Start of SOURCE DATA

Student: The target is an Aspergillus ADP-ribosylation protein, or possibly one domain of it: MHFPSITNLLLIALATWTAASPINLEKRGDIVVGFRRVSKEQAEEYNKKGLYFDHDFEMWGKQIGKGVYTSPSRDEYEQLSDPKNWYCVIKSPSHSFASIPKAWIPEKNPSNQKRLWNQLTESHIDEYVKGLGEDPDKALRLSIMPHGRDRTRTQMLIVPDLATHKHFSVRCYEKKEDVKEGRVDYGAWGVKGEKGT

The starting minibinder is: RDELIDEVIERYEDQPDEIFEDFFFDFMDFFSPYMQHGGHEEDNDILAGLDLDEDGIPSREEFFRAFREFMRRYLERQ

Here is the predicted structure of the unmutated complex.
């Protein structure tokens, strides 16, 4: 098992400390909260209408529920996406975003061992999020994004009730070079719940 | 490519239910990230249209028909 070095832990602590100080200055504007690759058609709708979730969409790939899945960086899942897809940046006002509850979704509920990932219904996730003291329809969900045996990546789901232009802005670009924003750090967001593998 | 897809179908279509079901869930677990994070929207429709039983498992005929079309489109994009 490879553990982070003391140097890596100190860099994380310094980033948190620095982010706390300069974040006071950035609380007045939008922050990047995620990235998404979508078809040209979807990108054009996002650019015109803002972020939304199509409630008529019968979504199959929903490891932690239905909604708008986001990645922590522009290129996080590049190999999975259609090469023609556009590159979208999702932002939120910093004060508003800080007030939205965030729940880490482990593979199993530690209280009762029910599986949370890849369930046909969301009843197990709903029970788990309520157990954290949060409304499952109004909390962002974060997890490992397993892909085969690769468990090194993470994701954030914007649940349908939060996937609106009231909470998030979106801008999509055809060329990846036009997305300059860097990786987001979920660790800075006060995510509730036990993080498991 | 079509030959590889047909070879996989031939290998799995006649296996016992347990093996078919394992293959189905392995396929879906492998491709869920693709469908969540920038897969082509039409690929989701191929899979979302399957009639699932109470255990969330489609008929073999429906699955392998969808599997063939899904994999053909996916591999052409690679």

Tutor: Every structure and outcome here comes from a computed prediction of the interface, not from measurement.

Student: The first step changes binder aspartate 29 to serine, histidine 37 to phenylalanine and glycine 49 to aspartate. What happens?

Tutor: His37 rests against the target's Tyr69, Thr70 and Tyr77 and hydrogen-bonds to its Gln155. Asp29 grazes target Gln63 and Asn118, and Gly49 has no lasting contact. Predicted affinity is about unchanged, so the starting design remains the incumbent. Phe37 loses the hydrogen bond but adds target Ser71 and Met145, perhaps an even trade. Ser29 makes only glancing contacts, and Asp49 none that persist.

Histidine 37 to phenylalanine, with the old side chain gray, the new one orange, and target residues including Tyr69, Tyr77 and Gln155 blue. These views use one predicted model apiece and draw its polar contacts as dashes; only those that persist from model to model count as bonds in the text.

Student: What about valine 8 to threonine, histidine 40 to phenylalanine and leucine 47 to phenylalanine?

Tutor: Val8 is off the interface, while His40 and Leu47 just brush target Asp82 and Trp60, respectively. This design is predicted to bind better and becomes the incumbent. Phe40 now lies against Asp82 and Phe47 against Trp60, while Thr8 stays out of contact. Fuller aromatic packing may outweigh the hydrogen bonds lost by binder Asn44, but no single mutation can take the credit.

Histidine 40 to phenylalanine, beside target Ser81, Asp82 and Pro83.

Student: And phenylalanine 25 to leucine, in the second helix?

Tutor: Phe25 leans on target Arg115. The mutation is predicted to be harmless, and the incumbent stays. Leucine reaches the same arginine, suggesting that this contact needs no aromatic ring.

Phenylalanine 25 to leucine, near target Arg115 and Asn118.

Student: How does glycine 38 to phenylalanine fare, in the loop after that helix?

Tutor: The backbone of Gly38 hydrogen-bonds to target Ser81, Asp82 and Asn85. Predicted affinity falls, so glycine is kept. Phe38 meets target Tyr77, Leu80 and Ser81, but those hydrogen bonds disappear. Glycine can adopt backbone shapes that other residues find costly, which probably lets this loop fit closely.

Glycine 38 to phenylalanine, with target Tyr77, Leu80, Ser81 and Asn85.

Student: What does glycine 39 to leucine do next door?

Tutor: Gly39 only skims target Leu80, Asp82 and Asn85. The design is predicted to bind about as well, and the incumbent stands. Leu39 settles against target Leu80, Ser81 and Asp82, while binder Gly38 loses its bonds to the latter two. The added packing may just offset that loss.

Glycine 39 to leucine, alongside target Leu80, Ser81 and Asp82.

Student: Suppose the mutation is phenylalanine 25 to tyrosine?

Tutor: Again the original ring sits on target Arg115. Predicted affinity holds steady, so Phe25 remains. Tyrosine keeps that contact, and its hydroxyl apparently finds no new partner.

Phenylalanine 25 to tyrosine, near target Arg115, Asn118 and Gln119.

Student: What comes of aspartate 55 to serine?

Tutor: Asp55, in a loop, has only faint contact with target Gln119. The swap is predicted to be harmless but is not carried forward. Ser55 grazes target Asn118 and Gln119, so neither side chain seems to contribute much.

End of SOURCE DATA

- YOUR OBJECTIVE: Copy out each line of the data above, exactly, if it lies between the line holding "Student: The first" and the line holding "Histidine 37 to phenylalanine, with", inclusive; copy no other line.

- RESPONSE:
Student: The first step changes binder aspartate 29 to serine, histidine 37 to phenylalanine and glycine 49 to aspartate. What happens?

Tutor: His37 rests against the target's Tyr69, Thr70 and Tyr77 and hydrogen-bonds to its Gln155. Asp29 grazes target Gln63 and Asn118, and Gly49 has no lasting contact. Predicted affinity is about unchanged, so the starting design remains the incumbent. Phe37 loses the hydrogen bond but adds target Ser71 and Met145, perhaps an even trade. Ser29 makes only glancing contacts, and Asp49 none that persist.

Histidine 37 to phenylalanine, with the old side chain gray, the new one orange, and target residues including Tyr69, Tyr77 and Gln155 blue. These views use one predicted model apiece and draw its polar contacts as dashes; only those that persist from model to model count as bonds in the text.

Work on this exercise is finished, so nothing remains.